Using Semantic Relationships among Objects for Geospatial Land Use Classification

The geospatial land recognition is often cast as a local-region based classification problem. We show in this work, that prior knowledge, in terms of global semantic relationships among detected regions, allows us to leverage semantics and visual features to enhance land use classification in aerial imagery. To this end, we first estimate the top-k labels for each region using an ensemble of CNNs called Hydra. Twelve different models based on two state-of-the-art CNN architectures, ResNet and DenseNet, compose this ensemble. Then, we use Grenander's canonical pattern theory formalism coupled with the common-sense knowledge base, ConceptNet, to impose context constraints on the labels obtained by deep learning algorithms. These constraints are captured in a multi-graph representation involving generators and bonds with a flexible topology, unlike an MRF or Bayesian networks, which have fixed structures. Minimizing the energy of this graph representation results in a graphical representation of the semantics in the given image. We show our results on the recent fMoW challenge dataset. It consists of 1,047,691 images with 62 different classes of land use, plus a false detection category.

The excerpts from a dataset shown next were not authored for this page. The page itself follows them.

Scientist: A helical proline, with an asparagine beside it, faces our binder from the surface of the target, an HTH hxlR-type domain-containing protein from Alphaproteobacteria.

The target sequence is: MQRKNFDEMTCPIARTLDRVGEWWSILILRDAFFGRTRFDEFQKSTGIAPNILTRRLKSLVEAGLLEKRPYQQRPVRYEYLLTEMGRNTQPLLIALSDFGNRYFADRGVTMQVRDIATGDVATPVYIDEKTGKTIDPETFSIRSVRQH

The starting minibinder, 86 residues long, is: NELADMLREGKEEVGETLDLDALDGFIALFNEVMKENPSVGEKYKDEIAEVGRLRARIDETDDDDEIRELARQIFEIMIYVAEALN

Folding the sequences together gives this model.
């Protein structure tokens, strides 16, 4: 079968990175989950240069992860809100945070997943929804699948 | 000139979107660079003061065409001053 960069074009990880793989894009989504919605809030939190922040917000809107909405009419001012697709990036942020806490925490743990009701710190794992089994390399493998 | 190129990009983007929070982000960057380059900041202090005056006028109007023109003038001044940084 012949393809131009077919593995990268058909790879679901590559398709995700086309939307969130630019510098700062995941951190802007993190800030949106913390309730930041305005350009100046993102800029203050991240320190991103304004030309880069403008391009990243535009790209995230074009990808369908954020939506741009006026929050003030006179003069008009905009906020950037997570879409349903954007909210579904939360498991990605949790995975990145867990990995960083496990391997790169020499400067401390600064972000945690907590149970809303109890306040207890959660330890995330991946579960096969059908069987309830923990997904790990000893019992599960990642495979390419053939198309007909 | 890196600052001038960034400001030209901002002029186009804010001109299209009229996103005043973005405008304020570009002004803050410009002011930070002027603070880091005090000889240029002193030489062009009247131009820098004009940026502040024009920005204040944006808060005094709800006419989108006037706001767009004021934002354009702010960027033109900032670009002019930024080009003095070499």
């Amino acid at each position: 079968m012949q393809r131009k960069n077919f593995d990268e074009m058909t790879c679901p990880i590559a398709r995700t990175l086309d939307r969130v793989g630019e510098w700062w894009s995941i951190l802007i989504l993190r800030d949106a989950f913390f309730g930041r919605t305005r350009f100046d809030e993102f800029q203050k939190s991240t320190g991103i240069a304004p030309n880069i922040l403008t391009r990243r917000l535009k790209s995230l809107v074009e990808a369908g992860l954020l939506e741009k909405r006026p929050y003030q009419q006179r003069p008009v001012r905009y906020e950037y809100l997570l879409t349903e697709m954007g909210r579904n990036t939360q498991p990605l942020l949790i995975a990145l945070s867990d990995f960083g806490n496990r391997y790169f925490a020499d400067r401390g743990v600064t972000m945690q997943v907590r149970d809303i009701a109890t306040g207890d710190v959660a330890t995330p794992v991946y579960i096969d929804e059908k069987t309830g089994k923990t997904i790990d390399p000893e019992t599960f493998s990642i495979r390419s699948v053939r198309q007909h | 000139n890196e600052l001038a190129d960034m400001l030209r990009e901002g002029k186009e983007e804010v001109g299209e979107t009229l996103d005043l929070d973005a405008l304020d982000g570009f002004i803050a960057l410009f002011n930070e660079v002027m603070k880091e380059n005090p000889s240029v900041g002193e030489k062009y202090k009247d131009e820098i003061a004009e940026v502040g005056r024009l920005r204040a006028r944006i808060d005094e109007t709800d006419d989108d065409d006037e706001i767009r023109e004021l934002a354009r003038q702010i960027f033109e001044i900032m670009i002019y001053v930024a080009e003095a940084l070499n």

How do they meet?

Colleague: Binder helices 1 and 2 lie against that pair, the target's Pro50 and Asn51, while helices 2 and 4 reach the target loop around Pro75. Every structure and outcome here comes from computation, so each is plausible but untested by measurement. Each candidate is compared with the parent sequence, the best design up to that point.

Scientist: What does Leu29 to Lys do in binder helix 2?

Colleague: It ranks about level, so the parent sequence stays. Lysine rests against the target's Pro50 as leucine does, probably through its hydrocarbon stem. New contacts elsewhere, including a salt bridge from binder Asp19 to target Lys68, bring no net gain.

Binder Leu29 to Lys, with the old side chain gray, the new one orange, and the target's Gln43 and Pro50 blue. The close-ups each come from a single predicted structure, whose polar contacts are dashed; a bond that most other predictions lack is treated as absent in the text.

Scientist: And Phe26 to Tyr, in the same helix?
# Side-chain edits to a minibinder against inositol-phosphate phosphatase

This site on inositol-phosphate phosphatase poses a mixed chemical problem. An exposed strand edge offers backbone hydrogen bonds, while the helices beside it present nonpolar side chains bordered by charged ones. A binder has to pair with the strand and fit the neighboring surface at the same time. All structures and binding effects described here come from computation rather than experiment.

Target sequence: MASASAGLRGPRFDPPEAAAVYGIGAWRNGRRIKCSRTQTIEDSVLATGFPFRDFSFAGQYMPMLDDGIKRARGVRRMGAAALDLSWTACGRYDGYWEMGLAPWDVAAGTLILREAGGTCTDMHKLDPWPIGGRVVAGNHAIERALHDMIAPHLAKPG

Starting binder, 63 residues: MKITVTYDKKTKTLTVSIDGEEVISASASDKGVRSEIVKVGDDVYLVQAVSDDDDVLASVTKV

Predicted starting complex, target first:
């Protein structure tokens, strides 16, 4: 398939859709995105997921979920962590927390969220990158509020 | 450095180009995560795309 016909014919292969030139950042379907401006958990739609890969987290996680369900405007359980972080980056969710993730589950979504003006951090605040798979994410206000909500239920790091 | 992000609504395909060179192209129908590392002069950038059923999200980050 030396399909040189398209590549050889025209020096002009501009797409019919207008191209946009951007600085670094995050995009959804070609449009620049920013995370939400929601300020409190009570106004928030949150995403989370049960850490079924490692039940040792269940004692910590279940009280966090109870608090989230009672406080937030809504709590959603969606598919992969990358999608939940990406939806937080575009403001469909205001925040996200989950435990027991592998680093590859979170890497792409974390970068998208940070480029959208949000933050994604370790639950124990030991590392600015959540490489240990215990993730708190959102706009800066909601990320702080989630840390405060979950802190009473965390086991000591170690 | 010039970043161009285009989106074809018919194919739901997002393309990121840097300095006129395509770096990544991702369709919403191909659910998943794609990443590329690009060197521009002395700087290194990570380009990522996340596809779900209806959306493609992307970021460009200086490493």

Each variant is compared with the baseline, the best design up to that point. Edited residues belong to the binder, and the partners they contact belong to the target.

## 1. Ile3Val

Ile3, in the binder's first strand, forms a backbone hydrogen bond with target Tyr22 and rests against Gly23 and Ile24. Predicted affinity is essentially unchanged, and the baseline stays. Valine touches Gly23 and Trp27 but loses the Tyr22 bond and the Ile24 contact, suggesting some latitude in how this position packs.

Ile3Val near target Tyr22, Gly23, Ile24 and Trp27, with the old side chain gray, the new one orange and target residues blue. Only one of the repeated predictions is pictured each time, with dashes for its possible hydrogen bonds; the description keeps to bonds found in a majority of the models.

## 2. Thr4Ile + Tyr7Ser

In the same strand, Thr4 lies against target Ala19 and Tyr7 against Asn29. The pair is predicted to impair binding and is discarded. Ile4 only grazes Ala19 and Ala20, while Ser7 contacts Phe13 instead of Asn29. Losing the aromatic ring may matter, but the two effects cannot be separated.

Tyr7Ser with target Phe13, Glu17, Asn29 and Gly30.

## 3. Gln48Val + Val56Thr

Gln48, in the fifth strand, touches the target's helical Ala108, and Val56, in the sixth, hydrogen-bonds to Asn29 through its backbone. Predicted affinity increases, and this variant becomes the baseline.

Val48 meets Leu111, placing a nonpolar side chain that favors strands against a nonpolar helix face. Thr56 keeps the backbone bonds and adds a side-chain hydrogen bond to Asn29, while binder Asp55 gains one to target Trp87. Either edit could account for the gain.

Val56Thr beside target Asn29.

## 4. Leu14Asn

The biggest improvement in performance with the use of semantics was for false detections. Other categories with significantly improved performance were: zoo, nuclear power plant, park, police station, and space facility. For the subset of fMow images with multiple bounding boxes the accuracy is 72.79% without semantics and 74.06% with semantics. Overall, without semantic context, the classification performance was 77.04%. With semantics, it reached 77.98%. Considering that less than 20% of the dataset contained more than one ROI for context, this is a significant improvement that shows the promise of the proposed approach.